Se diría que tuvo muchas de las características de las tantas marchas, tantísimas, que la oposición ha convocado en estos largos años. Los abusos gubernamentales habituales: la prohibición de ir al municipio Libertador, centro cívico de la ciudad, donde, por cierto, es mayoritaria la oposición, y sin otra razón que porque me da la gana; se cerraron las estaciones del Metro para impedir la movilidad de los marchistas y al carajo los centenares de miles de no marchistas que lo usan para sus oficios y que tuvieron que caminar y caminar o atiborrar inhumanamente los autobuses, porque me da la gana; se hizo la marcha gobiernera, esta vez cerquita del itinerario supuesto de la rival, para amedrentar con sus pranes y colectivos. Pero también pasaron cosas que la distingue de otras y es lo que quiero apuntar y que considero muy decisorio.
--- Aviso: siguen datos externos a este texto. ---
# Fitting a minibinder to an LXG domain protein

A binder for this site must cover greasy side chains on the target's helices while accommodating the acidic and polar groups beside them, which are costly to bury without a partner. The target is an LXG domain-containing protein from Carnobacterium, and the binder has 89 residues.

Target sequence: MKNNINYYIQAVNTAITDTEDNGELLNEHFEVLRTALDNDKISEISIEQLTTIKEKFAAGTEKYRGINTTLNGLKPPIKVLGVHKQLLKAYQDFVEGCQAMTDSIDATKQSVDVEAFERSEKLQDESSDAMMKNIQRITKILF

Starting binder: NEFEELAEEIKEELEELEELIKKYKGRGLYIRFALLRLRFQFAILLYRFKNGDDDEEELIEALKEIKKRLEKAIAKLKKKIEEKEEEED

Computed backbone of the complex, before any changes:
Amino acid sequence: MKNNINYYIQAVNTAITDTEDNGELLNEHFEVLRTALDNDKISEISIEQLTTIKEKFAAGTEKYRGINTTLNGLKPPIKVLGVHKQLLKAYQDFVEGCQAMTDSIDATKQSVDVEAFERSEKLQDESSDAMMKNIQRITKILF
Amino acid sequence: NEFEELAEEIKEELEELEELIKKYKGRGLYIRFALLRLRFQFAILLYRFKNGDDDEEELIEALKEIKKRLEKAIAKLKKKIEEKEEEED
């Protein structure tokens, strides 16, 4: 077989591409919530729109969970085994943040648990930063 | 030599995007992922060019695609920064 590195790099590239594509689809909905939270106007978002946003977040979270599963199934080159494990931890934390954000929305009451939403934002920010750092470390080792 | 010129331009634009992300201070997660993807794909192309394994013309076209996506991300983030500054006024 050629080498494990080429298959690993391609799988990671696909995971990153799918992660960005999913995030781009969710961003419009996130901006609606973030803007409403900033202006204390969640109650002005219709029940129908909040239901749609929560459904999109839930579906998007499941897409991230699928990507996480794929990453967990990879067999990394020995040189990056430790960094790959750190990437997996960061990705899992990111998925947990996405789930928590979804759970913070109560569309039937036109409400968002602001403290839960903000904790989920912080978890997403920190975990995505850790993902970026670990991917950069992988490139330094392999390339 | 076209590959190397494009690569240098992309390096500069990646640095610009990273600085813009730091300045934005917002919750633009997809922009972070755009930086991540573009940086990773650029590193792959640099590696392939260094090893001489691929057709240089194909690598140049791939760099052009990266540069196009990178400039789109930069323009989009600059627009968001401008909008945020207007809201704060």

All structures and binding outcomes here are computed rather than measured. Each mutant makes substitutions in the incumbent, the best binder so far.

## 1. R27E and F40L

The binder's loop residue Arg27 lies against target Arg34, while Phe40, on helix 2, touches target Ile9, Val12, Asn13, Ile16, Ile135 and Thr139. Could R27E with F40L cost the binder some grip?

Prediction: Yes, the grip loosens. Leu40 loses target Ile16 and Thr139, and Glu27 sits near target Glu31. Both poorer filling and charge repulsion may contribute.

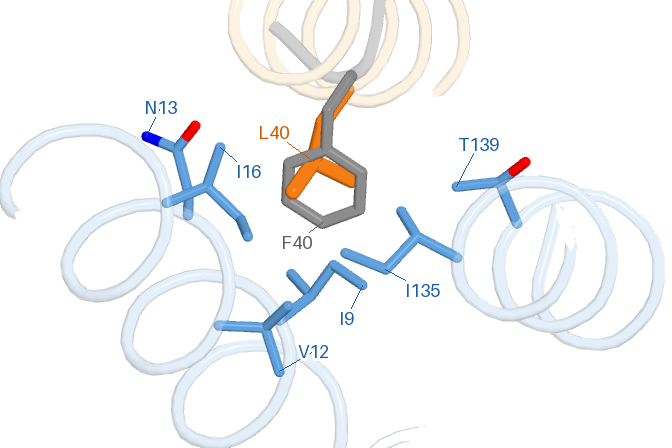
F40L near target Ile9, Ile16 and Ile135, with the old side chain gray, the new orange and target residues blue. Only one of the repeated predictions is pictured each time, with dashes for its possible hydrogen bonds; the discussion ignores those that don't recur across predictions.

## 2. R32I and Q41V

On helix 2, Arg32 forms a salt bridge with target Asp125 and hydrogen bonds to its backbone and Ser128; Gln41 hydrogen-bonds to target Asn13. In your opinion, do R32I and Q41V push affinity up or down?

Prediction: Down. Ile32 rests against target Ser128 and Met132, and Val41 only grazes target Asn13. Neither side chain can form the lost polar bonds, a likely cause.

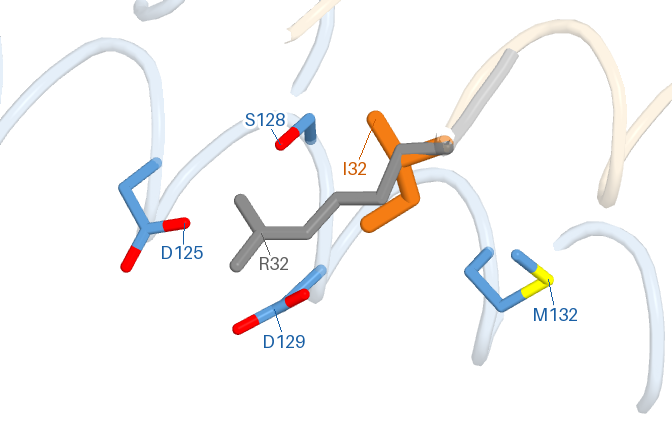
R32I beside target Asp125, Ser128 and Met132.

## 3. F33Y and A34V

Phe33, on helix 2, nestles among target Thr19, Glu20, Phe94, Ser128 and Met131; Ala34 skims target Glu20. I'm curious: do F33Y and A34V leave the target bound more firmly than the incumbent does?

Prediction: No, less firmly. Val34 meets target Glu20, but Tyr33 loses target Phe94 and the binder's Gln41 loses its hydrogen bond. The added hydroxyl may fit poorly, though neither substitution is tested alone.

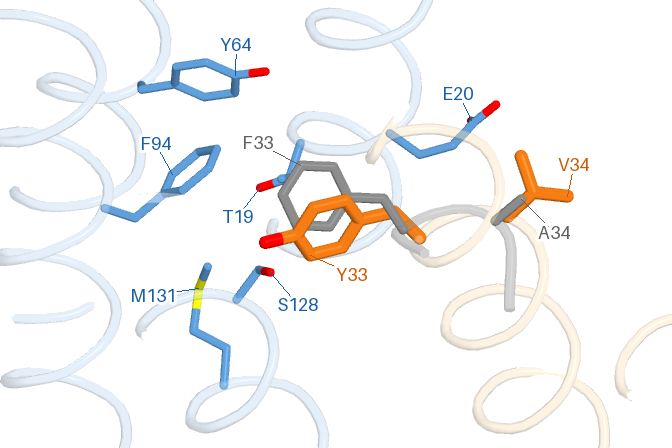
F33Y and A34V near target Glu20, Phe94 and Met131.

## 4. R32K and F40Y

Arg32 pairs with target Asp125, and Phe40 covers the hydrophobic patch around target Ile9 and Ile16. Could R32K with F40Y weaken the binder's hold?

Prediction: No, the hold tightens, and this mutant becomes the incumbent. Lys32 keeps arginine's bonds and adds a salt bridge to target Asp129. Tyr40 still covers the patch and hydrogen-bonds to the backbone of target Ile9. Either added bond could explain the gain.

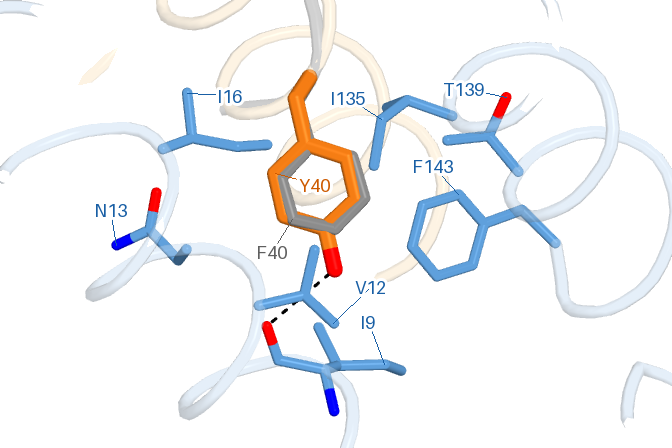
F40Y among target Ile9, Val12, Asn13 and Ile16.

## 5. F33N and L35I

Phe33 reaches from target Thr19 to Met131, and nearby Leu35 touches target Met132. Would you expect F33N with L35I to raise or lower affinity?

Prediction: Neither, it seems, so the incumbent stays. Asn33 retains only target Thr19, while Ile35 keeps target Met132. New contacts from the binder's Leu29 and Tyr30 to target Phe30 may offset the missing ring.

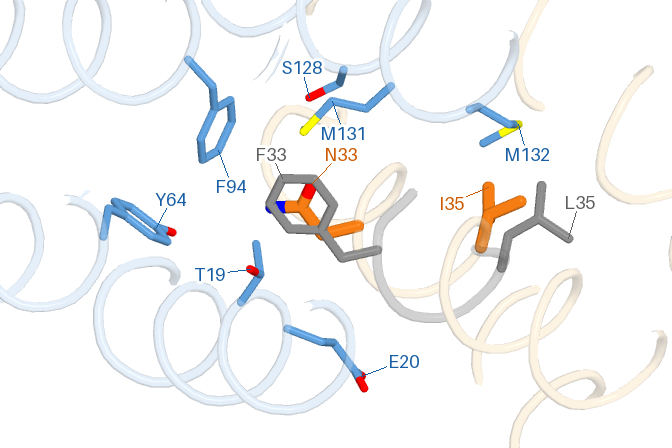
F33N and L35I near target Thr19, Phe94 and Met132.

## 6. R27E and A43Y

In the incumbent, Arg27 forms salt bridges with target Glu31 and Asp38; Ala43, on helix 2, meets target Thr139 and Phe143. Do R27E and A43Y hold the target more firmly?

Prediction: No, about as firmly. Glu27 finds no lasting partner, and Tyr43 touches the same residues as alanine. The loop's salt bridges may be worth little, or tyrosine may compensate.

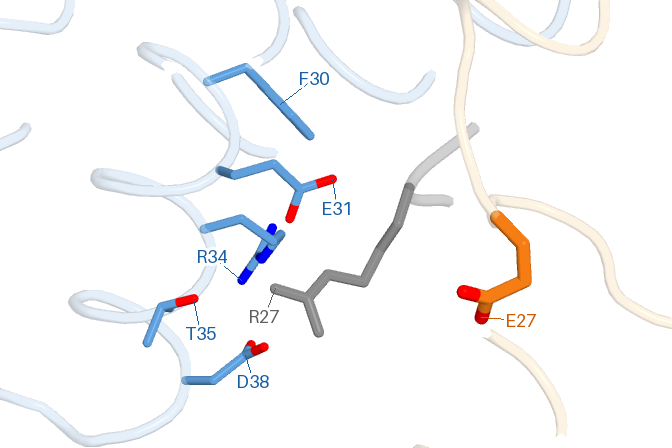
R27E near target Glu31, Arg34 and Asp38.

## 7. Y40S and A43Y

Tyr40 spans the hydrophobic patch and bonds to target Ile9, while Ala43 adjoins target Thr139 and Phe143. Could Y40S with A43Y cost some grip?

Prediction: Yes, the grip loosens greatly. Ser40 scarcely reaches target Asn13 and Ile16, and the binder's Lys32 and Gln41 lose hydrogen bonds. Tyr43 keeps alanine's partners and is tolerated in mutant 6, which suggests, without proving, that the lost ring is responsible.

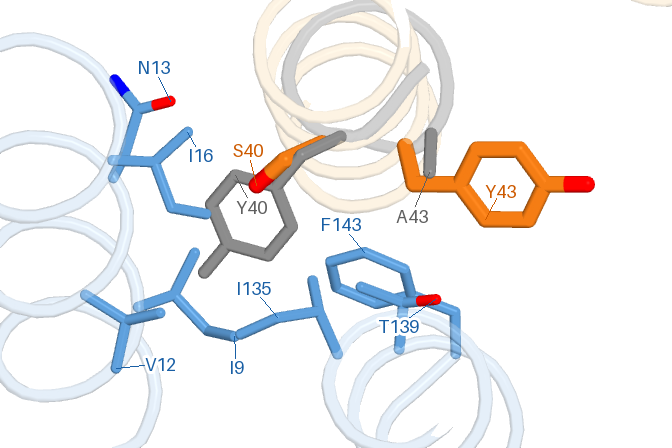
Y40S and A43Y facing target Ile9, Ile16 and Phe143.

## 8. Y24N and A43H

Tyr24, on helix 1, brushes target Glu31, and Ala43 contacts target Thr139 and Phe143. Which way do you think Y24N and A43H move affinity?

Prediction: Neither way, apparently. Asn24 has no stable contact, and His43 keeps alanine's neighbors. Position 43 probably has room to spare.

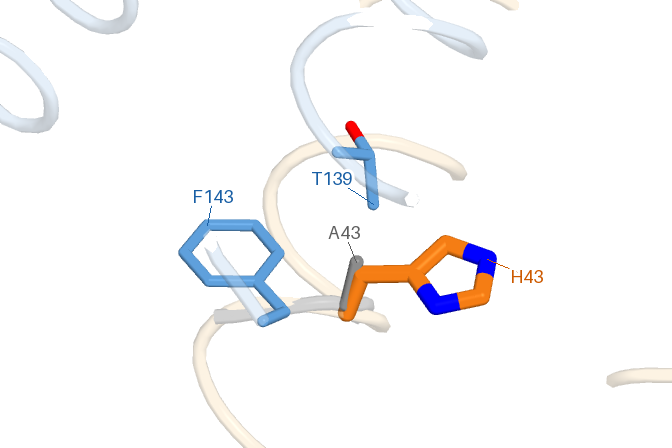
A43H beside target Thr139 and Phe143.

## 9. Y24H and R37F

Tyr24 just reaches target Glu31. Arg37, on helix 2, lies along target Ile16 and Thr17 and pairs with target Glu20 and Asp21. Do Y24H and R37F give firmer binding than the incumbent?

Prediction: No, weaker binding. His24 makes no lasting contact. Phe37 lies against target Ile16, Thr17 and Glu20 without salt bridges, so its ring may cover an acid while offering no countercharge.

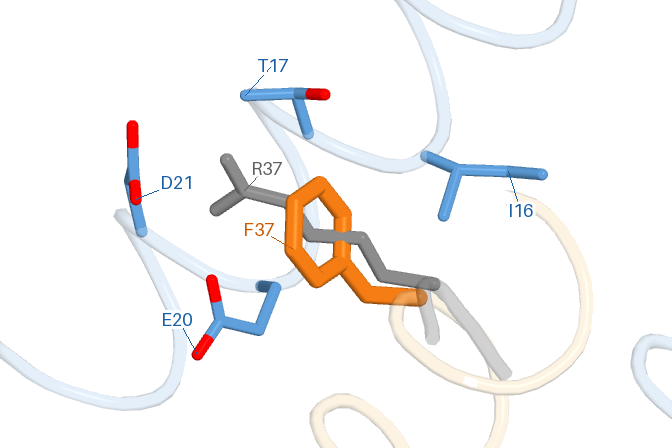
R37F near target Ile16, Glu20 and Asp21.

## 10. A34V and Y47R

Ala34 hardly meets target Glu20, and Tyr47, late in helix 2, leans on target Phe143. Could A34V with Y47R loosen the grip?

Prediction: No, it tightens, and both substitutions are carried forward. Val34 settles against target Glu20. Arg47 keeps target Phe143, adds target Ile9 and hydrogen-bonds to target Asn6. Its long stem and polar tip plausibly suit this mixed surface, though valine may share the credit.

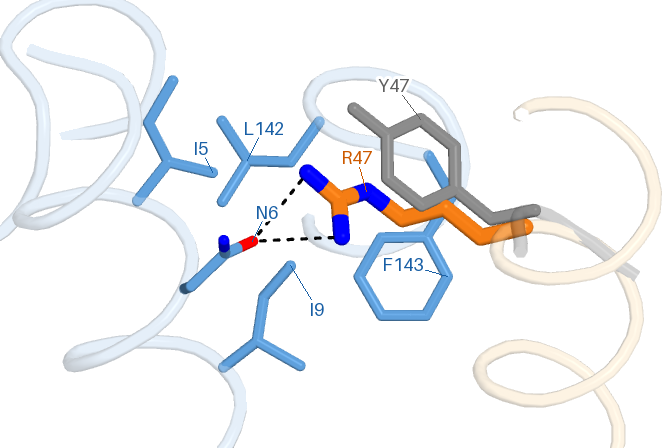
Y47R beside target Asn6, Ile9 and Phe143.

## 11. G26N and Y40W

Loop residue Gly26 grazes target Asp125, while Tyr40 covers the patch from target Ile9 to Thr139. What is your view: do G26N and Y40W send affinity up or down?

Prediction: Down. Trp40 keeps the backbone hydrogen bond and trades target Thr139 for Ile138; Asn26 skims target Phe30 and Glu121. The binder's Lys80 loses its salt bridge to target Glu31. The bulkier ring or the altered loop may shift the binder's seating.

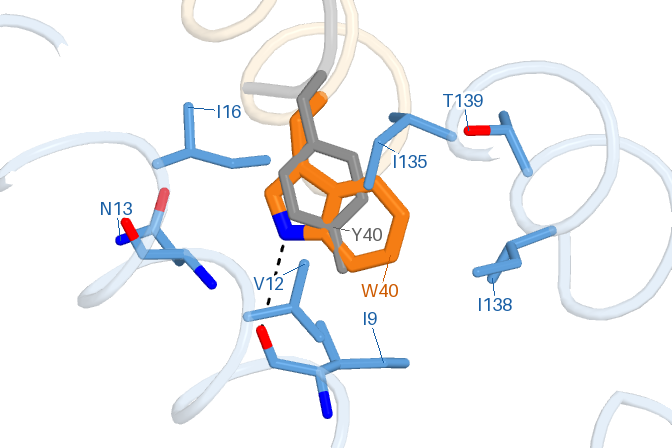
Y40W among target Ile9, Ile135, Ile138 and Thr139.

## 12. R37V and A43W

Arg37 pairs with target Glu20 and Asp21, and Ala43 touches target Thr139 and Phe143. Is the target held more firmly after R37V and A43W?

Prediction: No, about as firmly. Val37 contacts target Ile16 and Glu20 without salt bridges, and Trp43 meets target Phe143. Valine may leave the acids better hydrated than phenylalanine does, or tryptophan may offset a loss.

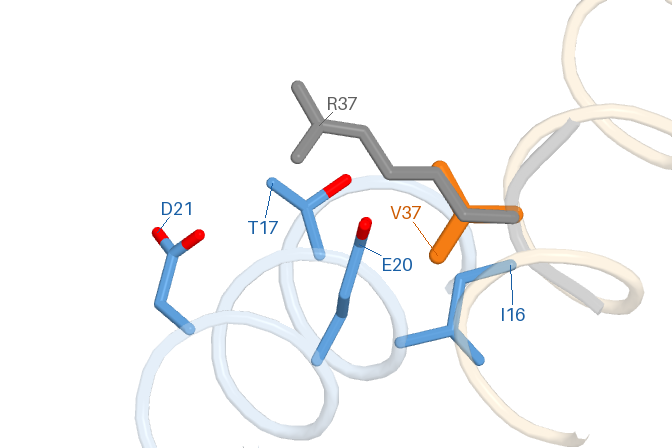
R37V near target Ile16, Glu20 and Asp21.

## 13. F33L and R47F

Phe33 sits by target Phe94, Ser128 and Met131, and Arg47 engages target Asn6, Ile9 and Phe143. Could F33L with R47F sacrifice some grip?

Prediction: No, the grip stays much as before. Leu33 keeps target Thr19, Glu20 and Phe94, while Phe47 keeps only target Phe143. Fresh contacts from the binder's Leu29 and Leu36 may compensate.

Creo que en el fondo son dos características complementarias. El gobierno multiplicó sus sañas, sus impedimentos a la demostración pacífica: millares de efectivos armados, el uso de sus paramilitares, el cierre de las entradas a Caracas y hasta de zonas interurbanas, los ataques premeditados al liderazgo, en general la “represión brutal” (Almagro) al grado de paralizar la ciudad entera. Seguramente el miedo a su creciente debilidad en todos los ámbitos de la vida nacional y los ojos del mundo democrático cada vez más incisivos y severos mirando sus atrocidades pudiesen explicar ese exceso de furor. Pero lo más importante fue una inusitada respuesta a tanto desenfreno: marchistas que se enfrentaron desarmados, a veces casi cuerpo a cuerpo, a las huestes de seguridad del régimen. Lo cual indica un cambio notorio de temple ante el abuso y la violencia de las fuerzas públicas. Algo así como el fin de una prolongada cautela, de una extrema sindéresis que ha caracterizado las manifestaciones públicas opositoras desde hace bastante tiempo. Pocas veces Caracas, bien por el cese de sus actividades rutinarias, el caos del transporte y el tráfico y los esparcidos lugares de enfrentamiento, parecía una ciudad donde cualquier cosa pudiese pasar. Realmente no llegó mucha sangre al río, pero los rayos y centellas que la acompañaron durante horas indicaban que un nuevo talante, que un salto cualitativo en la cólera de la mayoría de sus ciudadanos era un factor a incluir en todos los escenarios por venir.

Sin duda, el motivo principal, entre la suma de atropellos cívicos consuetudinarios, es la insólita medida de que la oposición, sin duda mayoritaria en el país, no tiene derecho de manifestar en Caracas, porque esta le pertenece “ideológicamente” a los forajidos. Varios miles de efectivos y parapolicías se encargan de establecer las barreras para impedirlo. Hasta ahora allí se quedaban las cosas. Ayer fue motivo de una batalla desigual seguramente, pero que fue un reto imprevisto a los maulas que prostituyen leyes y derechos. Y ese reclamo va a crecer a ese y a otros territorios conculcados, el petitorio de elecciones, la constitucionalidad rota, los presos políticos y, sobre todo, el devolverle humanidad a los que padecen hambre o enfermedades en sus cuerpos.

Nadie debería alegrase de un aumento de la violencia, no lo hacemos. Pero nadie podría abogar por el cese de esta si el precio es la demolición de un país por una banda de malhechores y el creciente sufrimiento de sus moradores. Mañana jueves hay otra marcha, ojalá ganen la ética y la paz.